From language and dialect recognition how to pace yourself in online learning systems to automated decision-making software, a wide variety of technologies has been used and tested in migration and asylum procedures. These tools may help streamline bureaucratic processes and expedite decisions, benefitting governments and some migrants, but they also make new weaknesses that require fresh governance frameworks.

Refugees confront numerous obstacles as they search for a safe house in a new country, in which they can build a life for themselves. To take some action, they need to have got a protect way of showing who they are in order to access public services and work. An example is Everest, the world’s first of all device-free global payment resolution platform that helps refugees to verify their identities without the need for standard paper documents. Additionally, it enables them to make savings and assets, in order to become self-sufficient.

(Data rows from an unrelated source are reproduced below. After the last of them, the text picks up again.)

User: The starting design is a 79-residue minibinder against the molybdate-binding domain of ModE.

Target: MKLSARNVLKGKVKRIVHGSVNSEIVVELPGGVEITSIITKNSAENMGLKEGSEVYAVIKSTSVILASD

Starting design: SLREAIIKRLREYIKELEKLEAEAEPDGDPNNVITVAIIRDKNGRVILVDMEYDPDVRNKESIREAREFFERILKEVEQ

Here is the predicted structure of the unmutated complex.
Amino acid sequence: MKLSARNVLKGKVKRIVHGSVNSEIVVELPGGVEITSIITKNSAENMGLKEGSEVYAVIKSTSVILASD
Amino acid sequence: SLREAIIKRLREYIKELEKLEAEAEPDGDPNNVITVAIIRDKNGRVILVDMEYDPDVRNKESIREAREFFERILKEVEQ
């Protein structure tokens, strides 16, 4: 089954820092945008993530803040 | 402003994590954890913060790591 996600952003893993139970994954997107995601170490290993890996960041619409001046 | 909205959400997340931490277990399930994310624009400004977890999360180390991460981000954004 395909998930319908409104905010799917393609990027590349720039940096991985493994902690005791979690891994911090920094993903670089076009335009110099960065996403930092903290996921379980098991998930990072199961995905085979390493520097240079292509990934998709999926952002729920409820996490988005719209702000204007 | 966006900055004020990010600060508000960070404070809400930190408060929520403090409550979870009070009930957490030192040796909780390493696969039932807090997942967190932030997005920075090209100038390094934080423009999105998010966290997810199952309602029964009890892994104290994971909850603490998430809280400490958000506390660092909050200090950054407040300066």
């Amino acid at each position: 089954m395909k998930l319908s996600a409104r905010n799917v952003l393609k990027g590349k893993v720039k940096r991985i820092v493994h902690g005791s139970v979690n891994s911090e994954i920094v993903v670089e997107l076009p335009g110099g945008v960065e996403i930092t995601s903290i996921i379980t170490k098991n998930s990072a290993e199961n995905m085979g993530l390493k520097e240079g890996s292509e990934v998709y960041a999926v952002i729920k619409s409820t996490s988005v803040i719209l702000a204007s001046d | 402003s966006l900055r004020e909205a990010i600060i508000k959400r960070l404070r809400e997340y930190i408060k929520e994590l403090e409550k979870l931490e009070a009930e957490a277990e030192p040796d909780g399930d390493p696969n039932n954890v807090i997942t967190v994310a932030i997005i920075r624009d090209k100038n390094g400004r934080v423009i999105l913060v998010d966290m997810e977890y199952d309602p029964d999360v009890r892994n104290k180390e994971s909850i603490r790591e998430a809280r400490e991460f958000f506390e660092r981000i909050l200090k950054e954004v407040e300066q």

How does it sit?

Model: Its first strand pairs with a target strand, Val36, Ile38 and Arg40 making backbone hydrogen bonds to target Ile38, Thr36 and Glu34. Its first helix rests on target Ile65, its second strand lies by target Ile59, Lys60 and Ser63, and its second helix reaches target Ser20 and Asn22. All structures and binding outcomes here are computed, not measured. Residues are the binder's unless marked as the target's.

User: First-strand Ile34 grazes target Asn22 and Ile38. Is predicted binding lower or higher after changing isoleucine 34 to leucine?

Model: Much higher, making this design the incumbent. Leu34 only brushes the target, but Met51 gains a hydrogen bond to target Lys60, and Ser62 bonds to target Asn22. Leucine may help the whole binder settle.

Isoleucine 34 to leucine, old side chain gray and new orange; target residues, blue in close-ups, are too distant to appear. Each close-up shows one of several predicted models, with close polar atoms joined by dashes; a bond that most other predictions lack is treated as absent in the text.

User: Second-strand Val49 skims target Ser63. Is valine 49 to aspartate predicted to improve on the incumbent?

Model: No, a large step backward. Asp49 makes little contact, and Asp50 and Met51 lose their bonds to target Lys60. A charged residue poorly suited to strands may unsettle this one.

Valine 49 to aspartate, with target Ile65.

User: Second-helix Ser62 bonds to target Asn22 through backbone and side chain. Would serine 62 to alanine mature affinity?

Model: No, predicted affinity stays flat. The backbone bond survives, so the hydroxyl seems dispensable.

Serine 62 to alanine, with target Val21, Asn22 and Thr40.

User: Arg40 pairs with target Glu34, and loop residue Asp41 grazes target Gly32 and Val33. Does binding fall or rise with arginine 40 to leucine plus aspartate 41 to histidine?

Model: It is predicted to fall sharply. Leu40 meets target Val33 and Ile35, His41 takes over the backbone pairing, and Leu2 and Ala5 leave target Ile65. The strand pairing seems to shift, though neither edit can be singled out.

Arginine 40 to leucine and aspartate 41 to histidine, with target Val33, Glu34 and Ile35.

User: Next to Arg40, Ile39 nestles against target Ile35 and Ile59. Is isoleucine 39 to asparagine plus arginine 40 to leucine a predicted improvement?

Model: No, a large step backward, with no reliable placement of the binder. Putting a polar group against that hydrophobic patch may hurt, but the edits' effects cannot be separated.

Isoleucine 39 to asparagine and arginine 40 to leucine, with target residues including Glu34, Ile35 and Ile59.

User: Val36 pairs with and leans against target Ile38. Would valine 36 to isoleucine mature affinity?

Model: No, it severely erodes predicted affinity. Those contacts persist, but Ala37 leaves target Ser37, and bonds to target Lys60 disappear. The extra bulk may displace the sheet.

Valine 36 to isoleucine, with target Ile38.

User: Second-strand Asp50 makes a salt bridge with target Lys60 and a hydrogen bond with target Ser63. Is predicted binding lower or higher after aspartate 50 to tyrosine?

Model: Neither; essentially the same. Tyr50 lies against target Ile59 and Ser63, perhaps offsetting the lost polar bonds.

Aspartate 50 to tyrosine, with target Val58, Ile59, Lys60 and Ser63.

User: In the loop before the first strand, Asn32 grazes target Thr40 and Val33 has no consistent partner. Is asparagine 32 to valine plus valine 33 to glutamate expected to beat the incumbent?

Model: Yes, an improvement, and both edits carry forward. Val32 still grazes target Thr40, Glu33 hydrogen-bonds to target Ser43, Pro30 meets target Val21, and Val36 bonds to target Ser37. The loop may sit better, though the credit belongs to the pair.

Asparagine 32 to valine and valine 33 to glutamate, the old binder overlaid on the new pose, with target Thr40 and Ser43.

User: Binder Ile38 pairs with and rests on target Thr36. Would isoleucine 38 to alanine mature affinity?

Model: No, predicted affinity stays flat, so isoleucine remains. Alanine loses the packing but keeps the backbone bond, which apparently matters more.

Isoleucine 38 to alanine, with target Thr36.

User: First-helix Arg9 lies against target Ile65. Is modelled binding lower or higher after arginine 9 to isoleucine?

Other technology tools can help to boost refugees’ employment potential customers by matching them with forums where they are going to flourish. Germany’s Match’In job, for instance, uses an algorithm fed with relevant info on hosting server municipalities and refugees’ specialist experience to position all of them in places that they are vulnerable to find careers.

But these kinds of technologies may be subject to personal privacy concerns and opaque decision-making, potentially resulting in biases or errors that will lead to expulsions in breach of overseas law. And in addition to the dangers, they can create additional barriers that prevent refugees out of reaching their very own final destination ~ the secure, welcoming region they aspire to live in. A/Prof. Ghezelbash is mostly a senior lecturer in refugee and migration law in the University of New South Wales (UNSW). He leads the Access to Proper rights & Technology stream belonging to the Allen’s Centre for Law, Technology and Innovation. His research spans the areas of law, processing, anthropology, international relations, political science and behavioural psychology, most informed by simply his unique refugee background.